Should Trump be able to appoint a new Supreme Court justice so close to election?

opinion

Not a time for retaliation

Written by Ted Rogers


President Donald Trump should appoint a new Supreme Court justice. There is zero precedent for a sitting president not to have the authority to appoint a new justice or for the Senate  to block the nominee until a new president is in office. Removing this power because the four years are close to being over is arbitrary and problematic.

The president has the right to, and is expected to, appoint a new justice to the current vacant position. The Constitution provides that the president appoints a new justice with the approval of the Senate. There is a common claim that “the people should make the decision on the appointment of the next justice by the results of the election.” This claim is ridiculous. The people did decide when they elected Trump four years ago.

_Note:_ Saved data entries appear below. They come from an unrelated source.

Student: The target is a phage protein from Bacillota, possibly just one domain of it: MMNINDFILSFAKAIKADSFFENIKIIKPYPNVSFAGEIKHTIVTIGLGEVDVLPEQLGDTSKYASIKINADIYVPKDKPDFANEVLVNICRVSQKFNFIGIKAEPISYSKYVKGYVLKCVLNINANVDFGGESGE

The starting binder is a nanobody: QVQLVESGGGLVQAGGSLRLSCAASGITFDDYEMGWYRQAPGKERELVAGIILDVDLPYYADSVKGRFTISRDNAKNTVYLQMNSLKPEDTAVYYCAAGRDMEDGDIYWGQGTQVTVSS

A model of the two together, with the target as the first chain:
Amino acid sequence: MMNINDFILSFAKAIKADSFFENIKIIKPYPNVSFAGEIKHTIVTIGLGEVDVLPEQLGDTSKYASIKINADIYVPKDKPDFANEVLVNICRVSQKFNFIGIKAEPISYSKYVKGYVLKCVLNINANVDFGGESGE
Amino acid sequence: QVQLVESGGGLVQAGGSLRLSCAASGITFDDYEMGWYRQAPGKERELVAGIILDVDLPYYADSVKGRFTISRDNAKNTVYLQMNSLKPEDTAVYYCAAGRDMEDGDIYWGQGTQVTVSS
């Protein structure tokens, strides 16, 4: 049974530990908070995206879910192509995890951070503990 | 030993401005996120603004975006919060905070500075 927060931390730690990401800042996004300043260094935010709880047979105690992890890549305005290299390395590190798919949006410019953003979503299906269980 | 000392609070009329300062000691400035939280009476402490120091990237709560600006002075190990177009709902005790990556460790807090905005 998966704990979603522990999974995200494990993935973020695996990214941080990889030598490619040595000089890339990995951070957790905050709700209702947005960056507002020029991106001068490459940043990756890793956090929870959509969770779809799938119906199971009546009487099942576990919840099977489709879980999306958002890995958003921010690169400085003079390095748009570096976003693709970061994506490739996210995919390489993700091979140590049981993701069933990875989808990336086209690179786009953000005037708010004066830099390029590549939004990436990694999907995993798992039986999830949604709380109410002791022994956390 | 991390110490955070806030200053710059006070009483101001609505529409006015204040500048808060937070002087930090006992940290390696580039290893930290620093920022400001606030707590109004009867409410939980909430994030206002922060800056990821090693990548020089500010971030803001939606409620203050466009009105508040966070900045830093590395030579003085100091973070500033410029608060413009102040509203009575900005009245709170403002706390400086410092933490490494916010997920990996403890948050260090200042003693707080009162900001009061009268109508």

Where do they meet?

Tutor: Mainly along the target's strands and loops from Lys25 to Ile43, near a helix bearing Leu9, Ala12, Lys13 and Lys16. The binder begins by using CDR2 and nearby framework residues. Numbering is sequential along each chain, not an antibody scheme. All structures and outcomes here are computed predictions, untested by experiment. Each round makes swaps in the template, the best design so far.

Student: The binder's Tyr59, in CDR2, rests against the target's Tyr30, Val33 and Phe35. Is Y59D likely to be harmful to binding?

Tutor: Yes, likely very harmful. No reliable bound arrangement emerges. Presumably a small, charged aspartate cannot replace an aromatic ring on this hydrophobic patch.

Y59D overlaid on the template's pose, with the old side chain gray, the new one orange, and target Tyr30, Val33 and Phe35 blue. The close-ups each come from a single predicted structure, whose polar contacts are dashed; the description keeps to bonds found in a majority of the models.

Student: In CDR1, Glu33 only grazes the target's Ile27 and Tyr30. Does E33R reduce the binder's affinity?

In 2016, the Republican Senate blocked President Obama from appointing a new justice until after the election. The actions of the Republicans during the last election should not become precedent. While not strictly illegal, it was clearly against the spirit of the Constitution. Prior to Obama, never before in U.S. history has a supreme judicial appointment been delayed until a new president is elected. This decision should not determine the current situation. A government does not function on a return-the-favor system.

Despite the shady and unfair actions of Republicans in the previous election, the president does not cease to be the president during the last year of his term. Democrats are clearly interested in some sort of retribution for a previous wrong, but this should be avoided. It is a dangerous way to run the government. Trump should, and most likely will, appoint a new justice, and we should all ensure that this is the standard for the future of U.S. politics.

Follow the precedent and let the people choose

Written by Samuel Mora Zepeda

The death of United States Supreme Court Justice Ruth Bader Ginsburg sparked controversy in an already controversial presidential election. Should President Donald Trump get the opportunity to appoint another Supreme Court Justice after he already appointed two justices in his first term? Republicans will obviously answer “yes” and would argue that it is the president’s and Senate’s constitutional obligation. However, there are more things to consider than simply the legality of such actions. 

Looking back four years ago, a similar situation occurred during President Barack Obama’s presidency. After the death of Antonin Scalia, President Obama wanted to appoint Merrick Garland to the Supreme Court to fill the vacant seat. However, at that time Republicans controlled the Senate and blocked  all attempts to move the nomination forward. The argument Republicans used to block Garland’s appointment was that presidents should not be able to appoint Supreme Court justices in an election year. Keep in mind that this was nine  months before the election started. 

In contrast, Trump’s nomination will take place in less than two months before the next presidential election. Two wrongs do not make a right, but there should be a consistency in how the government is run. And Republicans created a precedent when they blocked Obama’s nomination in his election year. Consistency is needed for people to trust their government. 

Furthermore, the American people should have a choice and a say about their next Supreme Court justice. The only person with the constitutional power to nominate  a Supreme Court justice is the president;  meaning the only way for the American people to have a choice in who gets to be a Supreme Court justice is by electing the president. Therefore, the vacant seat in the Supreme Court should not be filled until the next election, guaranteeing that the American people have a choice in who fills it.